Araç, dar ve karanlık bir yolda ilerlerken, zihnim hızla çalışıyordu. Not defterimi sıkıca kavradım. Eğer bir fırsat doğarsa, buradan kurtulmayı başarmalıydım. Bu hikayeyi tamamlamam gerekiyordu. Yol boyunca askerlerin birbirleriyle konuşmalarını dinledim. Aralarından biri, "Gazeteciler hep sorun çıkarır," dedi alaycı bir tonda. Diğeri ise, "Bu kadının kararlı bir yanı var. Bizi kolay kolay bırakmaz," diye karşılık verdi.

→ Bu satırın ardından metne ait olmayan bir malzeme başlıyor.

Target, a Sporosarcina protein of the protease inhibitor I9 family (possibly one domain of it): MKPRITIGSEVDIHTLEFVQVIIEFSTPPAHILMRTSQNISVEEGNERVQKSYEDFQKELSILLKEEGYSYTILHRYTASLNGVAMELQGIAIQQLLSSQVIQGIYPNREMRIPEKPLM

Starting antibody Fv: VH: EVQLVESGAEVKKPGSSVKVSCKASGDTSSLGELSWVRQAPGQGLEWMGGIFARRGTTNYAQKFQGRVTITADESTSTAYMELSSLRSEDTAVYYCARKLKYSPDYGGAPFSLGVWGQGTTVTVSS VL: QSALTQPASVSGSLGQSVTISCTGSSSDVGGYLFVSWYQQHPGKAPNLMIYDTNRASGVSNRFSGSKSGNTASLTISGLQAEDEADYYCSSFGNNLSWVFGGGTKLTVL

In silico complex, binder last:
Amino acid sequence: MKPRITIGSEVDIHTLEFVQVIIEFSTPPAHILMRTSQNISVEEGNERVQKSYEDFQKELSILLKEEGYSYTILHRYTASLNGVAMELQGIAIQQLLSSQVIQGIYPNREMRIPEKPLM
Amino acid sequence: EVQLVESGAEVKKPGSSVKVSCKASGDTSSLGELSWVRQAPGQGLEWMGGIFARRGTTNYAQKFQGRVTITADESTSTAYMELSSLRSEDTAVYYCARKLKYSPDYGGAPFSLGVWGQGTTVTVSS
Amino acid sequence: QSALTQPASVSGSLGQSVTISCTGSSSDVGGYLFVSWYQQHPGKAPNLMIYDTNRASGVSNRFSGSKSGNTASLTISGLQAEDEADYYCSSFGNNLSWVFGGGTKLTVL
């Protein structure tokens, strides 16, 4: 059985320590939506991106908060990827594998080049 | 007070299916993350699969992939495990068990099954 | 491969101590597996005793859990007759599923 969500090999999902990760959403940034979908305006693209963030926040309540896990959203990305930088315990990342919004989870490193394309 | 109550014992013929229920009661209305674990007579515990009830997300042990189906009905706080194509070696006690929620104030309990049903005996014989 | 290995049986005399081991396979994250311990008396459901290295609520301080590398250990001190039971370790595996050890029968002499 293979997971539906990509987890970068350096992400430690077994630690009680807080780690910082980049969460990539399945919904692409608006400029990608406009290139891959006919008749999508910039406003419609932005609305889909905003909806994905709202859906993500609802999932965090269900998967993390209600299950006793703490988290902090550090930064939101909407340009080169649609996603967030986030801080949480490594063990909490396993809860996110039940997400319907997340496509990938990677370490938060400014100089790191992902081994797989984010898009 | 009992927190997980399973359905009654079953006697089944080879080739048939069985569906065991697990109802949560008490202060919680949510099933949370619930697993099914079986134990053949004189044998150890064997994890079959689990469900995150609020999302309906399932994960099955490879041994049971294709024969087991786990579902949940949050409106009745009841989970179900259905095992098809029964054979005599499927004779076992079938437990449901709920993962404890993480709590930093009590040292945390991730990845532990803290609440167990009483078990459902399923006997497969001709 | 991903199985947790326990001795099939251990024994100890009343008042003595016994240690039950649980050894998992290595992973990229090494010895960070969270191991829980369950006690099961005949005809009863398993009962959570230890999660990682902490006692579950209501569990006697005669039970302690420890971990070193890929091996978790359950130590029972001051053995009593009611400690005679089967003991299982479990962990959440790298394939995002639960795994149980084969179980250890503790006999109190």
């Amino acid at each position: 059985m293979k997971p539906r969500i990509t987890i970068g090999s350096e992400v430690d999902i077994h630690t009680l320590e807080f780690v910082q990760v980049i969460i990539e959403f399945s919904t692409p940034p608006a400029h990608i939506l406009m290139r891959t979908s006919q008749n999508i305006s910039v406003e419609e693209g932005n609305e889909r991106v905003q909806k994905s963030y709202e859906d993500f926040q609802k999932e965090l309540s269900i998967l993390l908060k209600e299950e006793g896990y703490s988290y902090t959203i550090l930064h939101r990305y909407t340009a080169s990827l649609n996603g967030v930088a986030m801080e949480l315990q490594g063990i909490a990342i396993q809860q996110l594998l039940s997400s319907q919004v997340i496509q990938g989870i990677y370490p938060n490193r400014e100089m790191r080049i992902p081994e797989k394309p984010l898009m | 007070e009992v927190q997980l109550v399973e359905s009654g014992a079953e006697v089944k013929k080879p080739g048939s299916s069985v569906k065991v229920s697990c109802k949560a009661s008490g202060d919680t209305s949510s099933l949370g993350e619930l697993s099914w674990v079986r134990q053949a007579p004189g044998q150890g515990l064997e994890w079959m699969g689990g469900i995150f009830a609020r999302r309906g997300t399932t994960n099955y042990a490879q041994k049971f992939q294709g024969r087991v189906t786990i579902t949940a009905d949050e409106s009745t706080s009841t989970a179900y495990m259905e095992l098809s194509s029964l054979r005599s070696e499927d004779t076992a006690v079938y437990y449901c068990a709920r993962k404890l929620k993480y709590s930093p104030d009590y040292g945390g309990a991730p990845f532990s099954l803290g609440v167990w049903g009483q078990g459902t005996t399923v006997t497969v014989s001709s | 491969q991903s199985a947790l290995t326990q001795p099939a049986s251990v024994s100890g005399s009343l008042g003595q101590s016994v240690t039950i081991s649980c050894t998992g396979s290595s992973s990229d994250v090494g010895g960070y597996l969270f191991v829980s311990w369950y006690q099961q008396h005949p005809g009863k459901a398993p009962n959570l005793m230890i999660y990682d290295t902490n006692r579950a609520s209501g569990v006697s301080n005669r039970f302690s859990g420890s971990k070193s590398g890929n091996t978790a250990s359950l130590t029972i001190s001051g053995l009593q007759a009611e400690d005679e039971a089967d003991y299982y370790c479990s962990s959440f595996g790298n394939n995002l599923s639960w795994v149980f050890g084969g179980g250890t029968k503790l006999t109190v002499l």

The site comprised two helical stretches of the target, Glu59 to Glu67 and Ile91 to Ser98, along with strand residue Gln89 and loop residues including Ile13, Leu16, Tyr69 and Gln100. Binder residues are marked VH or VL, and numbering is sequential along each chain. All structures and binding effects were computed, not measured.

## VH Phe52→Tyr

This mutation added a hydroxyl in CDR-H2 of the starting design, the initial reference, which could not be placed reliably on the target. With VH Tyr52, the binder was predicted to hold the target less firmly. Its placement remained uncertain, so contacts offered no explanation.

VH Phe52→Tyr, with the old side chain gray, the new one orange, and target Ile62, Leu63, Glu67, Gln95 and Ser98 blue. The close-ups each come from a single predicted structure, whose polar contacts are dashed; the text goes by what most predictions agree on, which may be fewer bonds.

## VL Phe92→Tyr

Beni bir binaya götürdüler. Ellerimi bağlayarak küçük, loş bir odaya koydular. Duvarlarda eski posterler ve çatlaklar vardı. Bir köşede duran metal masa, soğuk bir sorgu odası atmosferi yaratıyordu. Ama korku yerine, içimde daha da güçlenen bir azim hissediyordum.
Defterim, cebimde sıkışmış haldeydi. Yazmam gereken daha çok şey vardı. Bu yüzden buradan çıkmanın bir yolunu bulacaktım. Kendi kendime, "Bu yalnızca bir durak," diye fısıldadım. "Hikaye burada bitmeyecek."